While it seems Apple didn’t spend much time trying to fix existing problems in iOS 13.2, it does introduce a lot of new features. They are as follows:
- Deep Fusion for iPhone 11, iPhone 11 Pro, and iPhone 11 Pro Max
- Change video resolution directly from the Camera app for iPhone 11, iPhone 11 Pro, and iPhone 11 Pro Max
- Over 70 new or updated emoji
- AirPods Pro support
- Siri can read your incoming messages to AirPods
- HomeKit Secure Video to privately capture, store, and view encrypted video from your security cameras
- HomeKit enabled routers to control HomeKit accessories over the internet or in your home
- Siri privacy settings to stop Apple storing the audio of Siri and Dictation interactions
- Option to delete your Siri and Dictation history from Siri Settings
The headline here is Deep Fusion. This is a new form of image processing which shoots multiple images at different exposures then fuses them together (much like the technique Google Pixels use). It’s an automatic mode, so you can’t manually select it, but when enabled, it has the potential to produce significantly better texture and detail for photos taken in mid-to-low light.
iOS 13.2 also sees Apple step up its HomeKit efforts after they had started to stagnate, and the new Siri modes are essential after the Siri privacy debacle.
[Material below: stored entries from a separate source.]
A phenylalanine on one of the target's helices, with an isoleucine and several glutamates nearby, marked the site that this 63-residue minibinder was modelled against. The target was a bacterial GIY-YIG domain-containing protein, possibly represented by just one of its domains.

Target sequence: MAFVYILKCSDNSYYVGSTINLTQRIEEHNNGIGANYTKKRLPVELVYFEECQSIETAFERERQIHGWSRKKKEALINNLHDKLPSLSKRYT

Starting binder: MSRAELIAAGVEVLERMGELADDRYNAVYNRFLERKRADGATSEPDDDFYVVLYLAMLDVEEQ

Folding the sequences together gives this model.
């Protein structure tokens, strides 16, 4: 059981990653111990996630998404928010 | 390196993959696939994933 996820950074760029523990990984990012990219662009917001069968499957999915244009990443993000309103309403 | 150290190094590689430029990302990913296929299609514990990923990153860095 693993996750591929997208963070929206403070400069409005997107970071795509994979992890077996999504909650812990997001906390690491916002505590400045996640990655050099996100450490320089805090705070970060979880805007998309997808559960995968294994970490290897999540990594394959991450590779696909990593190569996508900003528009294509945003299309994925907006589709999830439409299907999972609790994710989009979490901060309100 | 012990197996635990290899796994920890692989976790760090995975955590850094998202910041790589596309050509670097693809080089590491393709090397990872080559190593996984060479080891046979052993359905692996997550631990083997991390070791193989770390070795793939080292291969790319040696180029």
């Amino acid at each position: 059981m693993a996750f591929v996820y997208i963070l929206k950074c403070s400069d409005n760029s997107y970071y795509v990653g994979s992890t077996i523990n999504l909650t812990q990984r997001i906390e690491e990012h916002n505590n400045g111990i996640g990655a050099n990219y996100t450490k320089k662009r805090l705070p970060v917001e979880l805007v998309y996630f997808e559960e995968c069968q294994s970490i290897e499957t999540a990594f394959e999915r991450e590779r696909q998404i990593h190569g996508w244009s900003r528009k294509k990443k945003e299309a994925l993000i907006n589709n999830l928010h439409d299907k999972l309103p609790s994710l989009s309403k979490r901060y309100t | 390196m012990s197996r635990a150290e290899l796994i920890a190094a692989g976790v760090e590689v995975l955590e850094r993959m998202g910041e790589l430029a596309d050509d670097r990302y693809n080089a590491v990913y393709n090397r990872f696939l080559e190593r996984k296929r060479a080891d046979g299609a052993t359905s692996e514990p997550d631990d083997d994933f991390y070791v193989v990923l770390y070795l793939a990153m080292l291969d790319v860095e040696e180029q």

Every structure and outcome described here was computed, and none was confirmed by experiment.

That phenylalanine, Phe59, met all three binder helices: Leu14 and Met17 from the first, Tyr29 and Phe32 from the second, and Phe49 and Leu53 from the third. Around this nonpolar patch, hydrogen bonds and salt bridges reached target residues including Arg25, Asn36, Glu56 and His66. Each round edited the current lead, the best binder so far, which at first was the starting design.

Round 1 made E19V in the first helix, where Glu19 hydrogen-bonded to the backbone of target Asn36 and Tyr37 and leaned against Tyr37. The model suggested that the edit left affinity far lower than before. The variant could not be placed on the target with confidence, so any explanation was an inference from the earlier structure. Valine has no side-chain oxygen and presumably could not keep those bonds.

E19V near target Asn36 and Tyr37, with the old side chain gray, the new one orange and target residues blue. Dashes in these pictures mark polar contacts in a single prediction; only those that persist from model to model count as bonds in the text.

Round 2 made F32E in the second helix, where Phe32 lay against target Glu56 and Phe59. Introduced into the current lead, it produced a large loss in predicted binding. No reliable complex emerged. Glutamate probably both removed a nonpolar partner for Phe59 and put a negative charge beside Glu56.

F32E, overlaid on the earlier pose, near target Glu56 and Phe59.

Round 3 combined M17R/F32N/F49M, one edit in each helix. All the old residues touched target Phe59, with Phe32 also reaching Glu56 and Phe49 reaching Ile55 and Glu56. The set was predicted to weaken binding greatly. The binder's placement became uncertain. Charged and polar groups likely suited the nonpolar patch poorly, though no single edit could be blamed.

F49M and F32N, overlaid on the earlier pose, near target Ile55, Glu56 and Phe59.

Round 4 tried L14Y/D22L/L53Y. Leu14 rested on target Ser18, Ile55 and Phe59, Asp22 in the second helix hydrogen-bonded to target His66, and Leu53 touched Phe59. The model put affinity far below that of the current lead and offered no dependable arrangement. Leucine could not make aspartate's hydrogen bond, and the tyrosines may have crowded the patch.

Apple has also been working on things under the hood. The company’s official security page lists 26 security fixes (14 of which are for WebKit), and Apple has actually quashed some bugs, just not the big ones:
- Fixes an issue that may prevent passwords from auto-filling in 3rd party apps
- Resolves an issue that may prevent the keyboard from appearing when using Search
- Addresses an issue where swipe to go home might not work on iPhone X and later
- Fixes an issue where Messages would only send a single notification when the option to repeat alerts was enabled
- Addresses an issue where Messages may display a phone number instead of a contact name
- Resolves an issue that caused Contacts to launch to the previously opened contact instead of the contact list
- Fixes an issue that may prevent Markup annotations from being saved
- Resolves an issue where saved notes could temporarily disappear
- Fixes an issue where iCloud Ba,ckup might not successfully complete after tapping Backup Now in Settings
- Improves performance when using AssistiveTouch to activate App Switcher
Helpful as these are, the serious ongoing problems with Mail, Calls, and Battery Life need to be treated as a priority at this point.
Apple iOS 13.2 Verdict: Upgrade From iOS 13, Avoid From iOS 12
With the exception of HomePod owners who need to avoid this update like the plague, existing iOS 13 owners should upgrade since they have little to lose at this point. iOS 13.2 has a lot of new features (particularly for iPhone 11 series owners) and the security and bug fixes are worth having, even if the big issues continue to slip by Apple’s attention.
Meanwhile, iOS 12 owners should continue to stay put. Deep Fusion isn’t available to older iPhones so only emoji addicts and owners of AirPods Pro need to make the move. Right now the grass on the other side is not greener.
The Road Ahead
I had high hopes for iOS 13.2 delivering more substantial bug fixes, but their absence means I suspect we will see iOS 13.2.1 very soon. In fact, I’d be surprised if it is not released within a week. There are simply too many ongoing problems with iOS 13 and a lot more ‘minor point’ dedicated bug fixes are needed.